The rules are different when discussing insurance reimbursement VERSUS Medicare reimbursement. In addition to the State licensing rules, which Medicare recognizes, there is a statute that governs who can be reimbursed for providing THERAPY SERVICES to Medicare patients. The provisions of the Code of Federal Regulations (CFR) 42 C.F.R. 484.4 Personnel Qualifications are summarized in the Medicare Benefit Policy Manual, CMS Publication 100-02, Chapter 15, §220 as follows:

QUALIFIED PERSONNEL means staff (auxiliary personnel) who have been educated and trained as therapists and qualify to furnish therapy services only under direct supervision incident to a physician or NPP. See §230.5 of this chapter. Qualified personnel may or may not be licensed as therapists but meet all of the requirements for therapists with the exception of licensure.

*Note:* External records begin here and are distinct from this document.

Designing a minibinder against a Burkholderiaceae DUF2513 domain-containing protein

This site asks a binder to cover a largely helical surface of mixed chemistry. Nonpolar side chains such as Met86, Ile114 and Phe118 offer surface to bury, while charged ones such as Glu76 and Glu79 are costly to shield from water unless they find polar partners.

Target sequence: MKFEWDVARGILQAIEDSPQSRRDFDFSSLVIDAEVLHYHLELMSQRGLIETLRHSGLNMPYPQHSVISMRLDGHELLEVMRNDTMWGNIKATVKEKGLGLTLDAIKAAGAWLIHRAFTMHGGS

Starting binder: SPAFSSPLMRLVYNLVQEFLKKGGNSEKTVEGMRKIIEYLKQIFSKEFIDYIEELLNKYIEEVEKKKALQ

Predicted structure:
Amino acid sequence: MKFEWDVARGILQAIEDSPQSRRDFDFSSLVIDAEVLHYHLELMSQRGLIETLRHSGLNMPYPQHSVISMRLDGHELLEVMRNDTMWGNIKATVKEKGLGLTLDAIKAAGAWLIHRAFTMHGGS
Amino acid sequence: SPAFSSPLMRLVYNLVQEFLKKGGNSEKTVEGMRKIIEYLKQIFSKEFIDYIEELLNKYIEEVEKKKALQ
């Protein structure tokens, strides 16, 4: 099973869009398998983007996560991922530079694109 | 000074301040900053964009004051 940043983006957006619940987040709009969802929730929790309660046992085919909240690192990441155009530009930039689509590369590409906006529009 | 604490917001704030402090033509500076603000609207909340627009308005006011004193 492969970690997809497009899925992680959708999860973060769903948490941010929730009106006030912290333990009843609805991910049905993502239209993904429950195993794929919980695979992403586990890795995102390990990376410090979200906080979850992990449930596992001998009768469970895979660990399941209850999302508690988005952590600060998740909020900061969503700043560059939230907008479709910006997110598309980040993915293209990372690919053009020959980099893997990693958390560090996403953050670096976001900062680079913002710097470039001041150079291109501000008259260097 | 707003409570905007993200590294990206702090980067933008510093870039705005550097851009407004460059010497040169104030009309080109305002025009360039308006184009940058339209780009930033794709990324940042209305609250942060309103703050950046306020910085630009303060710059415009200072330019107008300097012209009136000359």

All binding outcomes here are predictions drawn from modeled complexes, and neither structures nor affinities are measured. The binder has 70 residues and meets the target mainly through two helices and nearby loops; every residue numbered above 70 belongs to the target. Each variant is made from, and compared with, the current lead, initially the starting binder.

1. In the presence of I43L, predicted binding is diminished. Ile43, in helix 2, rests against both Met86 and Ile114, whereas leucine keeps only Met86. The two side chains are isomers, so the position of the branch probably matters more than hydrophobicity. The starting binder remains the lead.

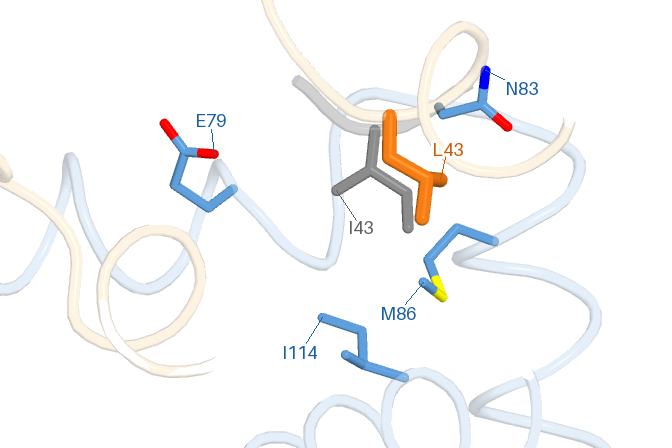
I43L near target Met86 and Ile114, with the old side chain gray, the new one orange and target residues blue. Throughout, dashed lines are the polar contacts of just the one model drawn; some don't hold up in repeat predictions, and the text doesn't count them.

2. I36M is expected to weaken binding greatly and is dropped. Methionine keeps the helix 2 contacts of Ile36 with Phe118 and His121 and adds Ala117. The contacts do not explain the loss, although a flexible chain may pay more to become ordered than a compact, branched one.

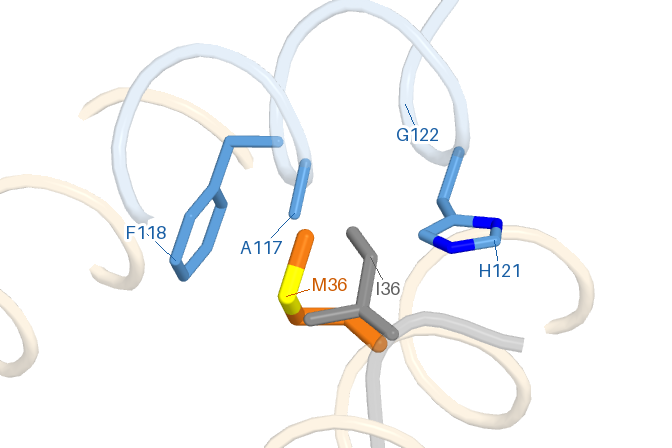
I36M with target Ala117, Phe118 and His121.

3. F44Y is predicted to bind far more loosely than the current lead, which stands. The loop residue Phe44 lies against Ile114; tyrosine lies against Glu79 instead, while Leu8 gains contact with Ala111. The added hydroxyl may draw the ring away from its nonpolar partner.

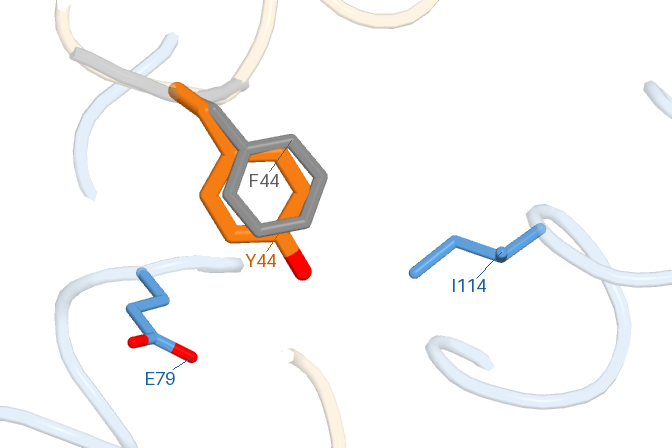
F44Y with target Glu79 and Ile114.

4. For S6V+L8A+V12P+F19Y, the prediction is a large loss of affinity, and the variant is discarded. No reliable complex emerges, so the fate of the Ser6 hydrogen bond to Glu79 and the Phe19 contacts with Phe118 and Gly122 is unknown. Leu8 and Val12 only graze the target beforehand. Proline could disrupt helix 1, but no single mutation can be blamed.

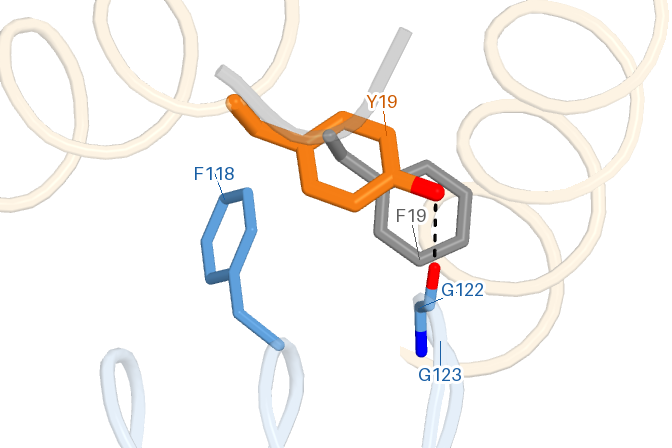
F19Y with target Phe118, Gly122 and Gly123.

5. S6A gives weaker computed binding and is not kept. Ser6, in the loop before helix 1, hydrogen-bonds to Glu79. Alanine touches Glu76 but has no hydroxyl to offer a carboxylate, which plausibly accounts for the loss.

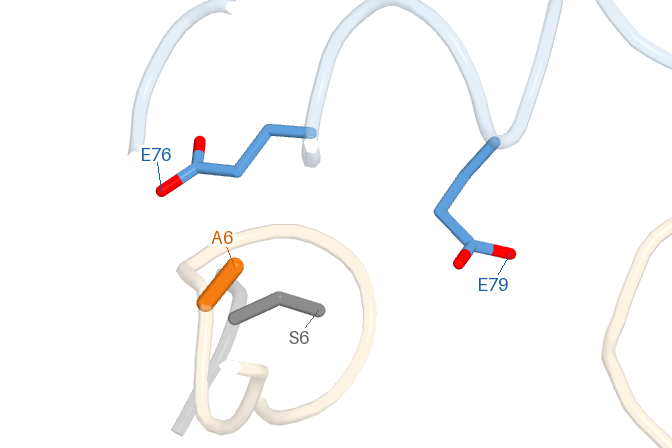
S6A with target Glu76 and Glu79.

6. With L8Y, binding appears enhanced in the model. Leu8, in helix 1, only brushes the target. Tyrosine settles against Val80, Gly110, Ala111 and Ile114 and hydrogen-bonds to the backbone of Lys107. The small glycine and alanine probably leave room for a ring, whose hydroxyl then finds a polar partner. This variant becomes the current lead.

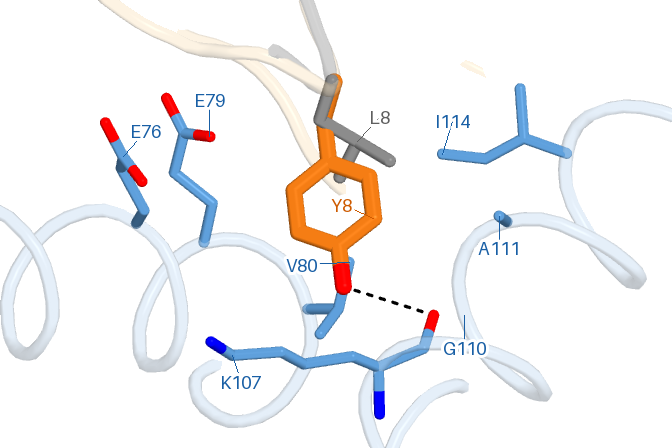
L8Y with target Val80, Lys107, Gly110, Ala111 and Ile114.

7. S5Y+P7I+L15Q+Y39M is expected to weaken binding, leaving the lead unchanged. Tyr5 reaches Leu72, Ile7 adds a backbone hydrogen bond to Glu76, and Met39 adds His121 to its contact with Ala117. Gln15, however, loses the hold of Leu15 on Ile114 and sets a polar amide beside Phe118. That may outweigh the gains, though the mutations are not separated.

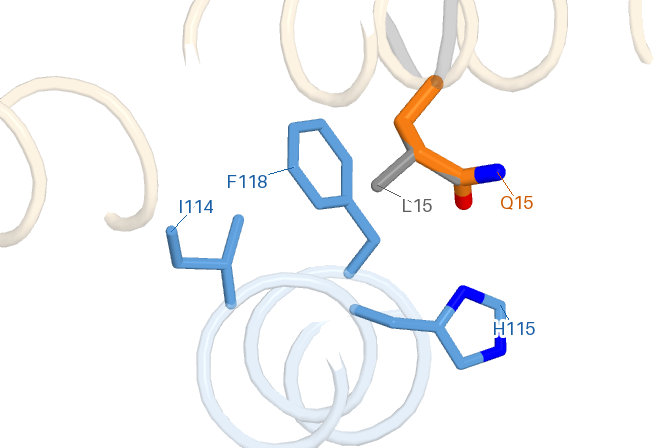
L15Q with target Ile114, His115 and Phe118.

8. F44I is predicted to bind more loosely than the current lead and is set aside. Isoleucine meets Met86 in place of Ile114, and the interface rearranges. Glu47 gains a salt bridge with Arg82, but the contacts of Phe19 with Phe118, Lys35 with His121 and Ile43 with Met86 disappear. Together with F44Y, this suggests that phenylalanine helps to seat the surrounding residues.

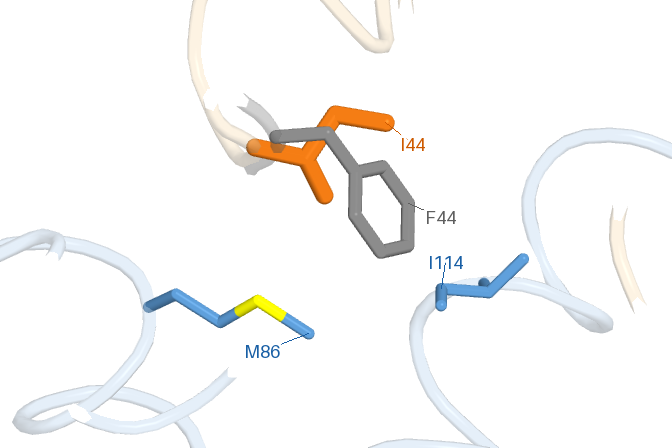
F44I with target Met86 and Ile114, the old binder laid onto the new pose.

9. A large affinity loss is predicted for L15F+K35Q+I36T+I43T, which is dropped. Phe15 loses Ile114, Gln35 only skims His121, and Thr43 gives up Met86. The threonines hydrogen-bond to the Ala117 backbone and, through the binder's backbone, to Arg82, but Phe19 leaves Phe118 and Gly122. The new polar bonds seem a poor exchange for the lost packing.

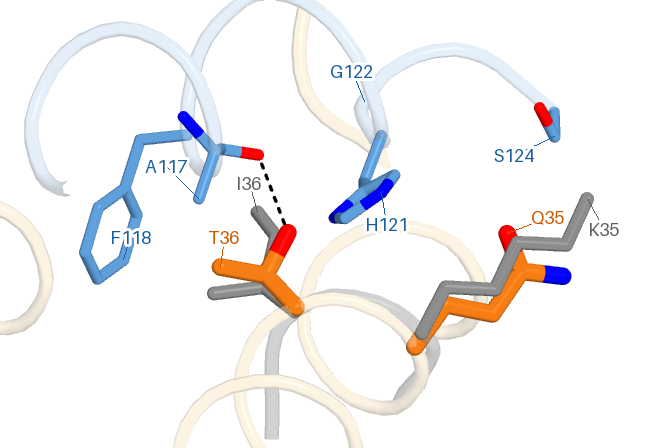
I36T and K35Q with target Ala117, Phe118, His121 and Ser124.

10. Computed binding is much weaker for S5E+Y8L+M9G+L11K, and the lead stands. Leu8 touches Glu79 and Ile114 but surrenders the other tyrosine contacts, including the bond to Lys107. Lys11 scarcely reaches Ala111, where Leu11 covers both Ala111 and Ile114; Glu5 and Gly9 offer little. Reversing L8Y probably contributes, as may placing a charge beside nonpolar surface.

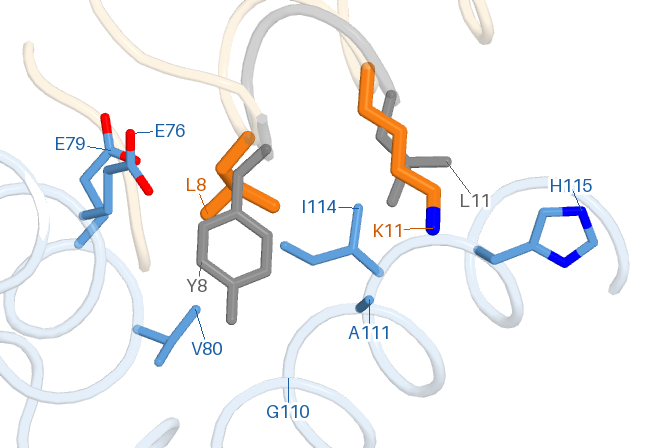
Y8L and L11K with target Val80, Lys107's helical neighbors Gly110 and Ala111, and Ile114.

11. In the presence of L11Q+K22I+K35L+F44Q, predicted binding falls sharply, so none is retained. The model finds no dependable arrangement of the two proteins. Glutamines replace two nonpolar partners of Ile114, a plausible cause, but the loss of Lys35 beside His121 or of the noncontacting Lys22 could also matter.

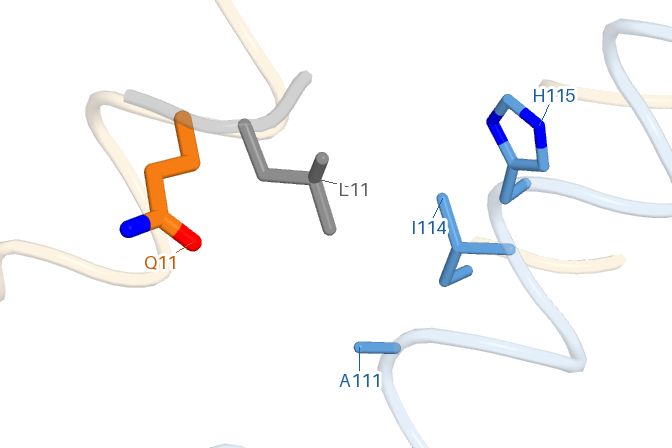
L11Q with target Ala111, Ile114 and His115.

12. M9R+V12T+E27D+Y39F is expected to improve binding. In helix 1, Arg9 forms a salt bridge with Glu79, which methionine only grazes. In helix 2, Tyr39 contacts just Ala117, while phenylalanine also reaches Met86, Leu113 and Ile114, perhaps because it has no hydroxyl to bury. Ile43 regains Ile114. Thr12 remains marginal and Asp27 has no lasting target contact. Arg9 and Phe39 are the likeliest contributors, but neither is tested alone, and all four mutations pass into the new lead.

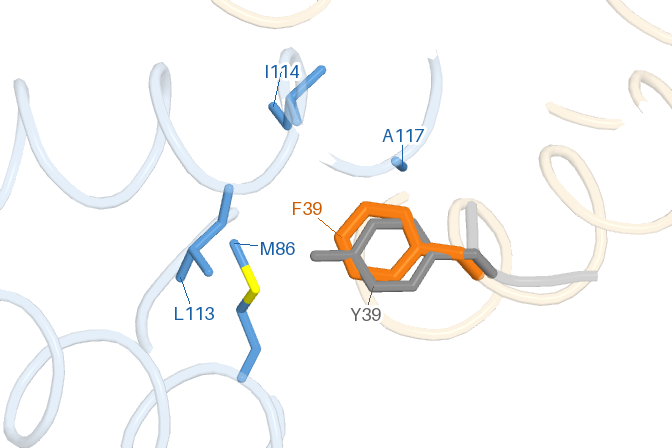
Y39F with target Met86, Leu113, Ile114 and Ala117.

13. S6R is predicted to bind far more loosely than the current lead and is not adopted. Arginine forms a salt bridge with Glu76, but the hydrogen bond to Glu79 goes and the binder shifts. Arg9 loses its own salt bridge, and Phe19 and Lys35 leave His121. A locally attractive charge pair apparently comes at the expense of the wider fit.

The term "educated and trained as therapists" is defined in 42CFR484.4:

Physical therapist. A person who is licensed, if applicable, by the State in which practicing, unless licensure does not apply and meets one of the following ?requirements:

(a)(1) Graduated after successful completion of a physical therapist education program approved by one of the following:

  1. The Commission on Accreditation in Physical Therapy Education (CAPTE).
  2. Successor organizations of CAPTE.

(2) Passed an examination for physical therapists approved by the State in which physical therapy services are provided.

Similar requirements pertain to occupational therapists.
Massage therapists and athletic trainers are explicitly precluded from providing Medicare therapy services in the Medicare Benefit Policy Manual, CMS Pub 100-02, Chapter 15, §230.5 as follows:

Regardless of any state licensing that allows other health professionals to provide therapy services, Medicare is authorized to pay only for services provided by those trained specifically in physical therapy, occupational therapy or speech-language pathology. That means that the services of athletic trainers, massage therapists, recreation therapists, kinesiotherapists, low vision specialists or any other profession may not be billed as therapy services.